CNN's poll asked 1,023 adults about how large they thought different areas of the budget were. They allowed respondents to pick any number they wanted in response to the questions, but presented their data in ranges (less than 1%, 1-5%, 6-10%, for example). They then computed the median response for how large each area of the budget was. As it turns out, the public has a pretty good idea of the size of Social Security but way overestimates the portion of the budget that is dedicated to certain other domestic spending, foreign aid, and defense.
|Poll Responses vs. Actual Figures, Percent of Total Budget|
|Budget Category||Most Common Range||Median Response||Actual 2010 Proportion (OMB)
|Military||More than 50%||30%||19%|
Note: "Median response" column doesn't add to 100% because they are the median of different responses. Right column doesn't add to 100% because not all areas of the budget are included.

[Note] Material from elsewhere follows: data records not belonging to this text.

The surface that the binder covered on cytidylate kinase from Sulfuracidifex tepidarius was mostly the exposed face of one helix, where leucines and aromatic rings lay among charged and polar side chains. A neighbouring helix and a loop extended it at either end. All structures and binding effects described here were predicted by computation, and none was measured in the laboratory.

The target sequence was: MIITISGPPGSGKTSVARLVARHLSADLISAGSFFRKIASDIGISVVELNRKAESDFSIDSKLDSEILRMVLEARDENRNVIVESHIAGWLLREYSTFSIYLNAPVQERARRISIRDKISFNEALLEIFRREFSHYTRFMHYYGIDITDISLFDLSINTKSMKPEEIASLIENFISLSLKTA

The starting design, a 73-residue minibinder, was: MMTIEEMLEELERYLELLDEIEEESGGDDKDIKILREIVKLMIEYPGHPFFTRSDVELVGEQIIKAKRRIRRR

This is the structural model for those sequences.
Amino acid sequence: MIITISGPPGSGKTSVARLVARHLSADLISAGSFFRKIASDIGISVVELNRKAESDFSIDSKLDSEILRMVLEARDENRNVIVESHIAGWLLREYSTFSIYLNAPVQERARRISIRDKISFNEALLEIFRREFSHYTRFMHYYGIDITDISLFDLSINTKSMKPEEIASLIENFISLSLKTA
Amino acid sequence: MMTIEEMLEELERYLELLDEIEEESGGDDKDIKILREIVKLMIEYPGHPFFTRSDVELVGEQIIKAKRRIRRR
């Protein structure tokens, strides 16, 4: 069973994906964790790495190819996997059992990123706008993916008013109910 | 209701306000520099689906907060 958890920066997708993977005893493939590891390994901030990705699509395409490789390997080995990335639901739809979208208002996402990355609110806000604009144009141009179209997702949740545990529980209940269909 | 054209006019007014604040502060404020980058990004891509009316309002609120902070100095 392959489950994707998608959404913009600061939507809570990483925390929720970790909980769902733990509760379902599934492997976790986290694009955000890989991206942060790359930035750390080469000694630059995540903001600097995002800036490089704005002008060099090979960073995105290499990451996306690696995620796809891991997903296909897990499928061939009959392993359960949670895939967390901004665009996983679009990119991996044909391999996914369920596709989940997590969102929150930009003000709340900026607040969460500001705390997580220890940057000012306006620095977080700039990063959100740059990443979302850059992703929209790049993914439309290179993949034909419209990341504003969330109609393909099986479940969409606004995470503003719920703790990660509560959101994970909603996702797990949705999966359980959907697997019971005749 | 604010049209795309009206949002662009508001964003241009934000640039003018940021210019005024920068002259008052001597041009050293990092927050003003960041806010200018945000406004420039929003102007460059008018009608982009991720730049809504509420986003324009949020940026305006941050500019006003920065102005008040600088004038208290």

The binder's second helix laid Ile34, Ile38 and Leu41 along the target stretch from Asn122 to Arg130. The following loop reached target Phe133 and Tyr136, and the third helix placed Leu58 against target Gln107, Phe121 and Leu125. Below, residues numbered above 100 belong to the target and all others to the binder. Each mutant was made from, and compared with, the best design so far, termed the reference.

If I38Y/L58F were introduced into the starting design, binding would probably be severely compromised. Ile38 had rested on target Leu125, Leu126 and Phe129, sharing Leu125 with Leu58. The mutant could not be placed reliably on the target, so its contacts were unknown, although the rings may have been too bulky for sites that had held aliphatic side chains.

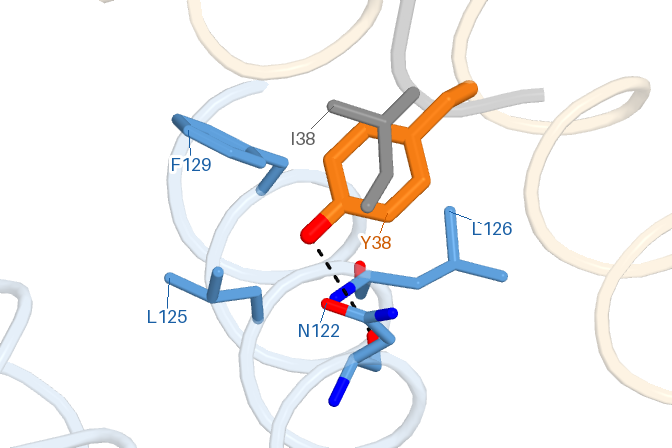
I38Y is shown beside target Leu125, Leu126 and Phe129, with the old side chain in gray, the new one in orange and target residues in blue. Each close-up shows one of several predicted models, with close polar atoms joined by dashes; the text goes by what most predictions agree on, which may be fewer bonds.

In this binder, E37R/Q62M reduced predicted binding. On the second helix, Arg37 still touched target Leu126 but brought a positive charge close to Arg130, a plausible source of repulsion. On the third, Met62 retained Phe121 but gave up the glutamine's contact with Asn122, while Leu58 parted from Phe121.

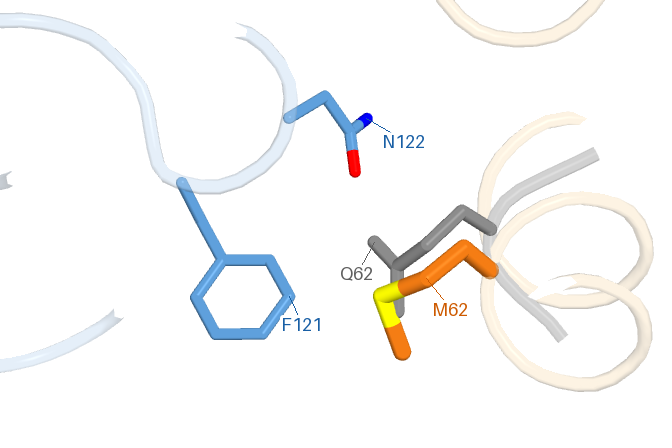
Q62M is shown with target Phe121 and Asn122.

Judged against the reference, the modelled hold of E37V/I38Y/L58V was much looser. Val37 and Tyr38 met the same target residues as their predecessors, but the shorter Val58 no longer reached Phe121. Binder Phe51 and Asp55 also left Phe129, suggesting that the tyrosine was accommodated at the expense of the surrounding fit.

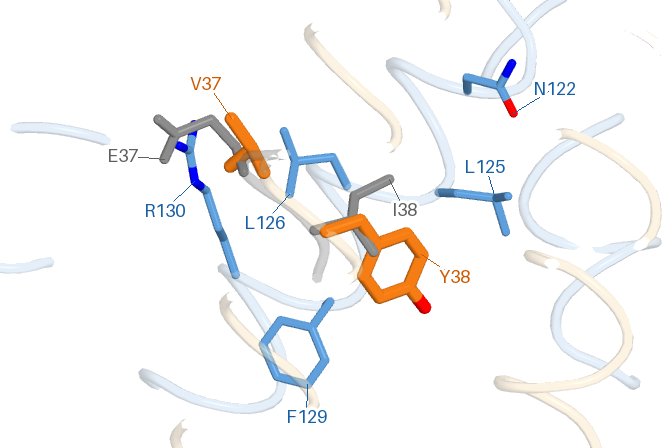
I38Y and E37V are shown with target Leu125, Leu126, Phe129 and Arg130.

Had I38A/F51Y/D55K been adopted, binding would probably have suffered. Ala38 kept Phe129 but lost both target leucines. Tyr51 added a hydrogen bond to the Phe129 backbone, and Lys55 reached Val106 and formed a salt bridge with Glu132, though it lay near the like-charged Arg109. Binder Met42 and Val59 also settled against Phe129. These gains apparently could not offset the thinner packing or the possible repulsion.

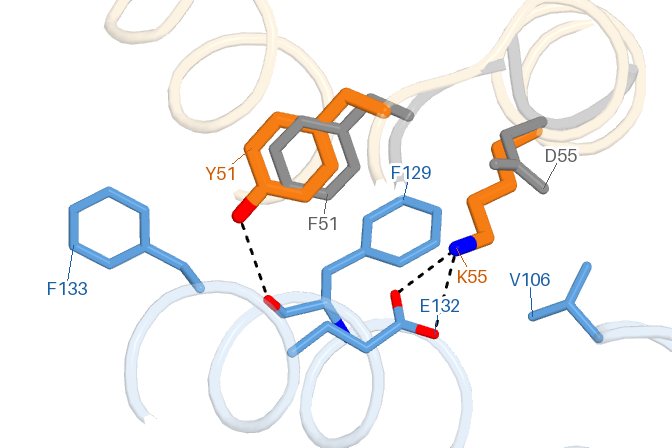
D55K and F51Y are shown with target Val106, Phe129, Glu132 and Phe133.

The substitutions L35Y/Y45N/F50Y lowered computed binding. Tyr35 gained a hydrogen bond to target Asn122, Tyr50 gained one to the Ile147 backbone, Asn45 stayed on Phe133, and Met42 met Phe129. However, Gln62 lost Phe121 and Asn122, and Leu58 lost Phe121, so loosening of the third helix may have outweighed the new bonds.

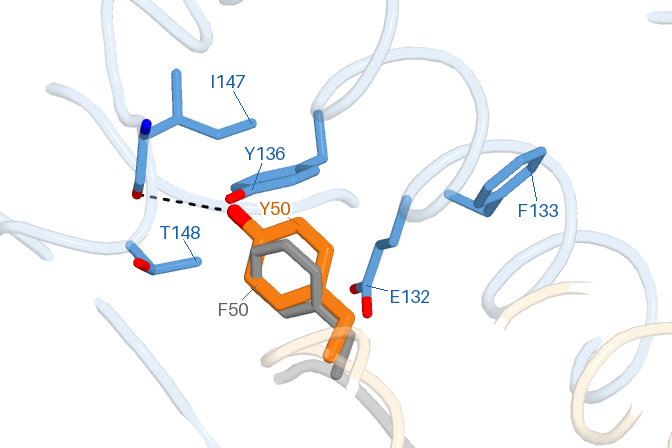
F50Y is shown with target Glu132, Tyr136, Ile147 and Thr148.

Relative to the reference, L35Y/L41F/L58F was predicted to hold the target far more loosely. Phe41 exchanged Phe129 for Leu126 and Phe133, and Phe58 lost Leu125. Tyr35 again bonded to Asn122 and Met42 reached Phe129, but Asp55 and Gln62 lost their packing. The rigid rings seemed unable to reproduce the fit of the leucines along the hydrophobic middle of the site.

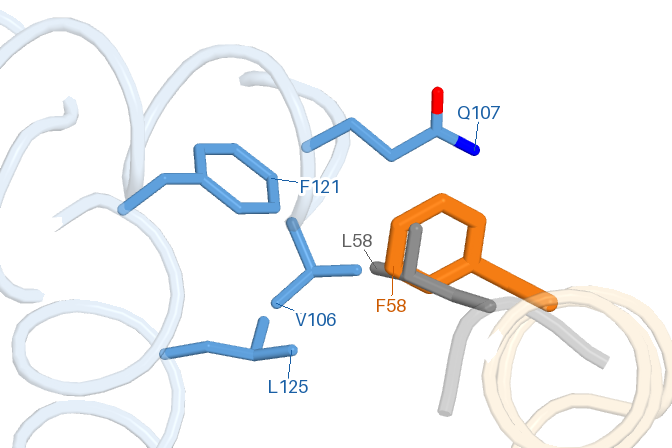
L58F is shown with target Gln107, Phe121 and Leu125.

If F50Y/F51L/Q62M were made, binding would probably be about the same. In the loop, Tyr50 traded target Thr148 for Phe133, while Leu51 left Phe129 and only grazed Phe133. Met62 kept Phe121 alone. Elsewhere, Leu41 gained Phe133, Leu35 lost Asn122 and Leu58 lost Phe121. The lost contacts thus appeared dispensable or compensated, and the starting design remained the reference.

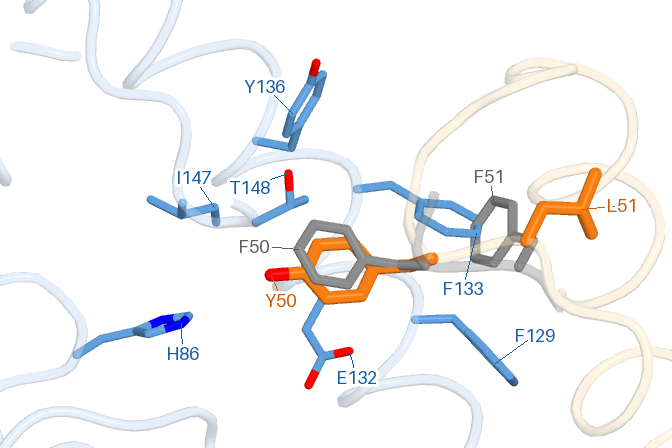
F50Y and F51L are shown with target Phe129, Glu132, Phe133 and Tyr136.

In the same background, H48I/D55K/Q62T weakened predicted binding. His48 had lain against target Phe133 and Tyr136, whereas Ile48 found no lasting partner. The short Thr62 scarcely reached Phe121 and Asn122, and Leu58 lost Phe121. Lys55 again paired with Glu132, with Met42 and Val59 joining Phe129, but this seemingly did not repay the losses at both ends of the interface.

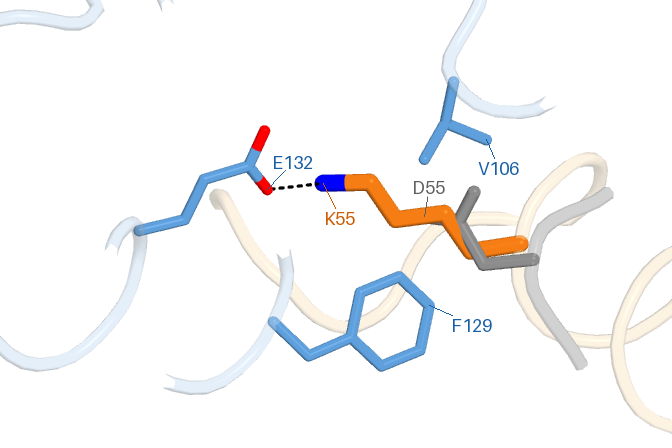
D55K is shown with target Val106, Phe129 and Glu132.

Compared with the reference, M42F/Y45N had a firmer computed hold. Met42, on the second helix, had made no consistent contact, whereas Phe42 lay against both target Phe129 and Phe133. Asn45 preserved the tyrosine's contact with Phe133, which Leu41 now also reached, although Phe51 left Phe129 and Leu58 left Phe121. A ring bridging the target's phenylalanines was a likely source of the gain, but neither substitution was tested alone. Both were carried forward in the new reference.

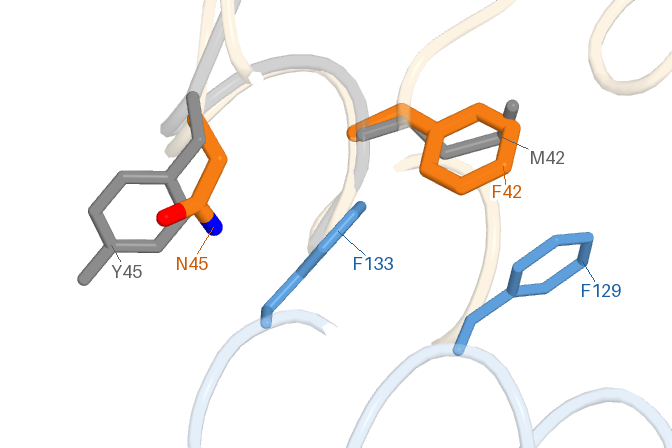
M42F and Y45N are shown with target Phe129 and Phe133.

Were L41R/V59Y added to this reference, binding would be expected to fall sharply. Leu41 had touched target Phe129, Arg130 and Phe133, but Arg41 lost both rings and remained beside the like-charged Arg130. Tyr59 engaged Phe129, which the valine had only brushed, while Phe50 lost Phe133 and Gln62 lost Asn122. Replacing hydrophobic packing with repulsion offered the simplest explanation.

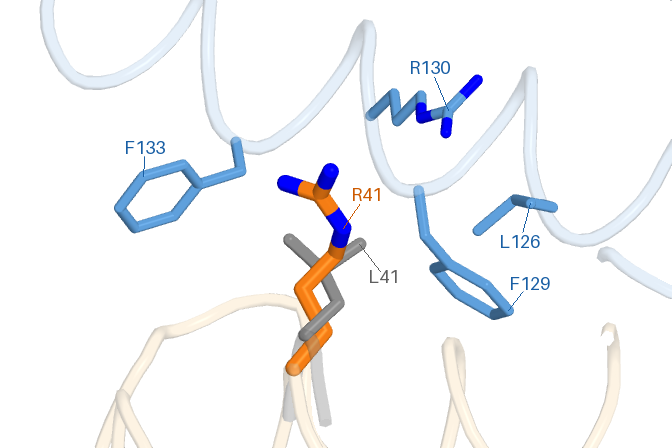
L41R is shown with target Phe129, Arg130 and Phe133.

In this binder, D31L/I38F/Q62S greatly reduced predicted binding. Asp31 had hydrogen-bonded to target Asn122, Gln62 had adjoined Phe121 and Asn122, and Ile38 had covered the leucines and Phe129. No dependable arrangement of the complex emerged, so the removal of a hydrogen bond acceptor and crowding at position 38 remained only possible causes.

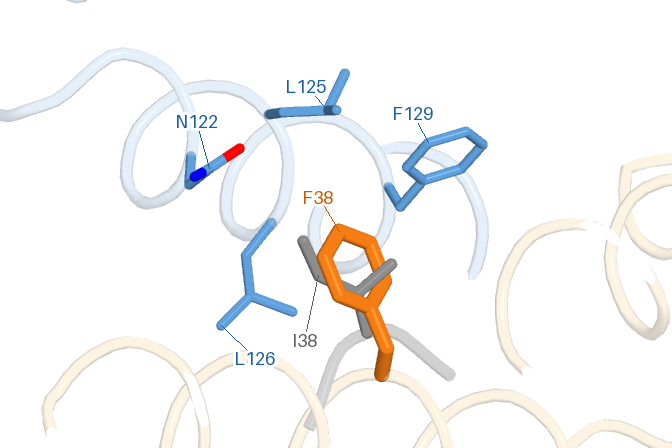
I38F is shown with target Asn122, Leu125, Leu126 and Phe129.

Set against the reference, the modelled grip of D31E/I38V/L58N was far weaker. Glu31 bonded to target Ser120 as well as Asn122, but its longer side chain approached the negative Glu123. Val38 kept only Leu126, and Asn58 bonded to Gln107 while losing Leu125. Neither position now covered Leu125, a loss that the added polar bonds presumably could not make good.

These type of results are not unusual. But if you break the numbers down further, looking at the ranges CNN gave, the results are not as bad as you might think.
Many of these domestic areas actually had a significant plurality of people guessing in the right range. Areas such as nutritional and housing assistance had about 40-45 percent of people guessing in the 1-5 percent range, with much smaller amounts guessing in other ranges. The same goes for money spent on education and government benefits, where about one-third guessed in the correct range. While these numbers could be better, we can't expect the public to be experts on the budget. But we also might say this is because the federal budget is so indigestible to most; as part of each year’s budget, the government could better serve the public with a more transparent and easier to understand summary of the distribution of spending and revenues, for example.
So while this poll suggests the idea we hear frequently--that the public does not really know the composition of the budget well--it may not be as bad as the poll makes it appear. There does seem to be a good base of knowledge among a significant portion of the public. Nonetheless, we can always continue to do a better job of educating the public about budgetary issues which have (and will continue to have) such a large impact on people's lives.